Dika berdiri di pintu depan metro. Kissa melirik ke arah Dika, yang dilirik sedang asyik memperhatikan jalanan. 'Mata gue berbinar kaya orang seneng ditahan kalo ngeliat Kak Yoga? Berbinar ya? Lo ngeliat mata gue berbinar Kak, kalo gue ngeliat abang lo? Heloooh! Terus apa yang lo liat kalo gue ngeliat lo? Kok ga peka sih!'

Metro yang mereka naiki akhirnya sampai pada tujuan. Dika segera turun melalui pintu depan, sementara Kissa memilih melalui pintu belakang. Dengan perlahan mereka kembali berjalan bersama. Dika di depan, Kissa mengikuti dari belakang.
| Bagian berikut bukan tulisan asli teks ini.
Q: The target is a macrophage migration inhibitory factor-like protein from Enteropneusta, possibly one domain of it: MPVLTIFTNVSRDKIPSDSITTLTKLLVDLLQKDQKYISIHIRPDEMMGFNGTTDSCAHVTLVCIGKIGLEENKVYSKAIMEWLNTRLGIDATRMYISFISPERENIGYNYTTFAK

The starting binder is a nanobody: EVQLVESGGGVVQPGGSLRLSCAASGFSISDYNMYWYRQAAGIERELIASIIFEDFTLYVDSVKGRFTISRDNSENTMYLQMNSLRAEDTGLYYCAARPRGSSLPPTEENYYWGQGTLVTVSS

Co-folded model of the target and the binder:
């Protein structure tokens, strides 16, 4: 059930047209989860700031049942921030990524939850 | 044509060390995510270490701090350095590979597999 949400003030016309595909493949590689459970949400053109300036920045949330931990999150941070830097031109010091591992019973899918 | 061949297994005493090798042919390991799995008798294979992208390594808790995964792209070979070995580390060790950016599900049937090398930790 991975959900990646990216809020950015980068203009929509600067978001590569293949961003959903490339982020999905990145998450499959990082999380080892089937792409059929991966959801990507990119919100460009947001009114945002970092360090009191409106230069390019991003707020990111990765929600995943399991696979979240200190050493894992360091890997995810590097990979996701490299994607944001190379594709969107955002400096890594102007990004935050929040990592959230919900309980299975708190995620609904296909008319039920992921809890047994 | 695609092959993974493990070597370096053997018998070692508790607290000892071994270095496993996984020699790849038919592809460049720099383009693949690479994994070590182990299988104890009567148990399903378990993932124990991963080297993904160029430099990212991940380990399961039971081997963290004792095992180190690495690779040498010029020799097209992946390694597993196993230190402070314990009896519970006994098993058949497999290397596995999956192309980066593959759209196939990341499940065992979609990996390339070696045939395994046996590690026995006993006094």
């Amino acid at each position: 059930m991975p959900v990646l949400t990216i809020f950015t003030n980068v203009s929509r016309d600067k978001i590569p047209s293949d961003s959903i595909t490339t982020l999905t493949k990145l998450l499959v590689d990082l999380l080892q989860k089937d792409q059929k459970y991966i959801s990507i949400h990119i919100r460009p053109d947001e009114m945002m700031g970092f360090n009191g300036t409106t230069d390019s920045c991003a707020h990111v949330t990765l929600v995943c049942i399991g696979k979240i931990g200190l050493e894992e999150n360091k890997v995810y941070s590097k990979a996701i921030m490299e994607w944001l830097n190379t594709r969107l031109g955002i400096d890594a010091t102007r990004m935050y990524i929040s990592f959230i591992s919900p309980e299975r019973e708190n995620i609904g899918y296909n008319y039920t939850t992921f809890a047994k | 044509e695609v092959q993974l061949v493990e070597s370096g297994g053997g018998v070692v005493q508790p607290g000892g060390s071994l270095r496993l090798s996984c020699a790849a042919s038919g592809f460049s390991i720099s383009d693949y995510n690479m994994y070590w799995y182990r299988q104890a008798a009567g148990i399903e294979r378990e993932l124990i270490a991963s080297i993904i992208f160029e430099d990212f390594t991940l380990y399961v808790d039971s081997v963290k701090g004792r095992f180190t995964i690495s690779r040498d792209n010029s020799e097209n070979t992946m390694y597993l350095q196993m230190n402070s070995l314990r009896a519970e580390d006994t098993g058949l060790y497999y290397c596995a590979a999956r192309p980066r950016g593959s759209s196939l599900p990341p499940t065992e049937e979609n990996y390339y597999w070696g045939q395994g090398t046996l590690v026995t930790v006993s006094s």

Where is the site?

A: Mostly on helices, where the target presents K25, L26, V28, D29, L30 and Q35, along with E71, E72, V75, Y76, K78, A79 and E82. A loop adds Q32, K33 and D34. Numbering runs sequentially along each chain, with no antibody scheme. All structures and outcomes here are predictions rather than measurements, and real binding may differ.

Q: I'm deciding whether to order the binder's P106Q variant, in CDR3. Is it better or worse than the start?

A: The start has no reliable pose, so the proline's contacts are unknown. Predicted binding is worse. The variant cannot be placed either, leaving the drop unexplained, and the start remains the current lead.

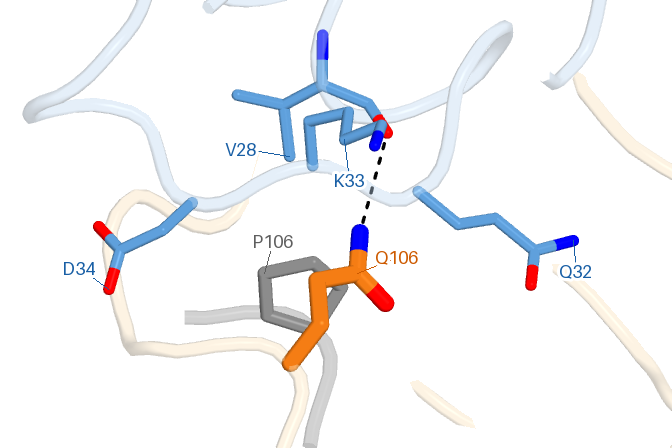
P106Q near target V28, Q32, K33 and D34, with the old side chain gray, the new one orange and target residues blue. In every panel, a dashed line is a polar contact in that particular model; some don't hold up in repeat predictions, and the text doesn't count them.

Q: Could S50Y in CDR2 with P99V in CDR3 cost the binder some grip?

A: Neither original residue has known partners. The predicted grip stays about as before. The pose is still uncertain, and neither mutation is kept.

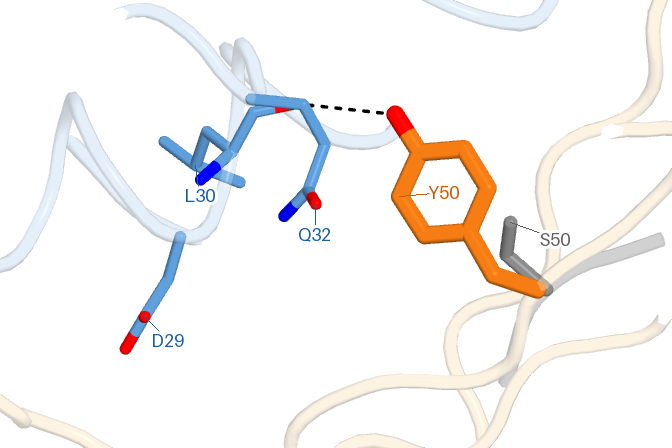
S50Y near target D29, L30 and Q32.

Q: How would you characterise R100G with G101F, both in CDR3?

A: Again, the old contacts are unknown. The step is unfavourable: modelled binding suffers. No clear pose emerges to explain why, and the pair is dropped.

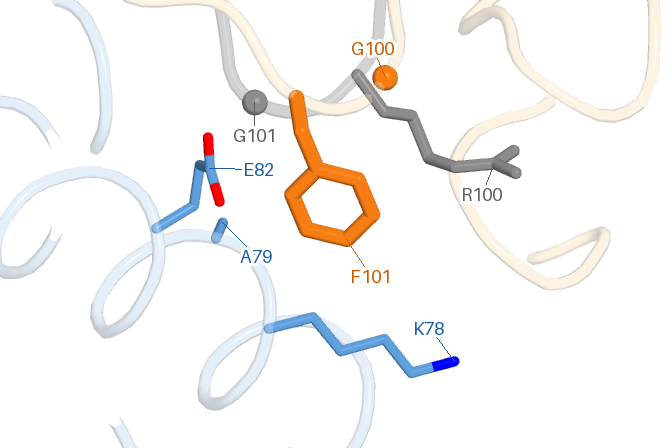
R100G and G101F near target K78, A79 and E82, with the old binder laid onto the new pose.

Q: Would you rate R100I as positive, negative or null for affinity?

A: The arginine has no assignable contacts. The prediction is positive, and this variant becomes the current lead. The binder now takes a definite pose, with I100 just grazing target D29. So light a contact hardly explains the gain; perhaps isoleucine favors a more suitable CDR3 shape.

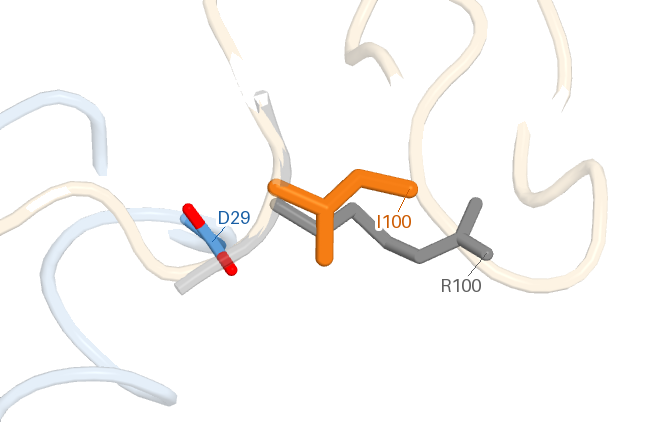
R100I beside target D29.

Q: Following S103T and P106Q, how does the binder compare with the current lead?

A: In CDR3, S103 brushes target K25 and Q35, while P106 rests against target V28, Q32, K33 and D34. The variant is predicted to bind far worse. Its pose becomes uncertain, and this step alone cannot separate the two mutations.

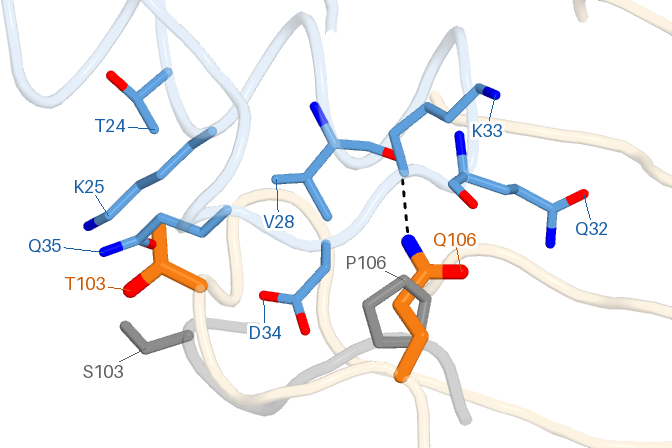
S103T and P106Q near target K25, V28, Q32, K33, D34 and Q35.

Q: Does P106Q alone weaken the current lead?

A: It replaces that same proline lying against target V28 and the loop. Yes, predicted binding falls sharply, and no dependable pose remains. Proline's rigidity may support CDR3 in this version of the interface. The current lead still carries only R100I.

Dengan perasaan kesal Kissa memandangi Dika dari belakang, 'Tatapan berbinar ya Kak? Nih rasain nih tatapan panas gue!' ujarnya berulang kali di dalam hati. Mungkin aura panas memancar dari matanya dan membuat punggung Dika panas atau mungkin ia merasa sedang diperhatikan, tiba-tiba Dika menolehkan kepalanya ke belakang.

Dengan sigap Kissa segera memalingkan pandangannya, berpura – pura melihat rumah-rumah tetangganya yang ia lalui dengan perasaan berdebar.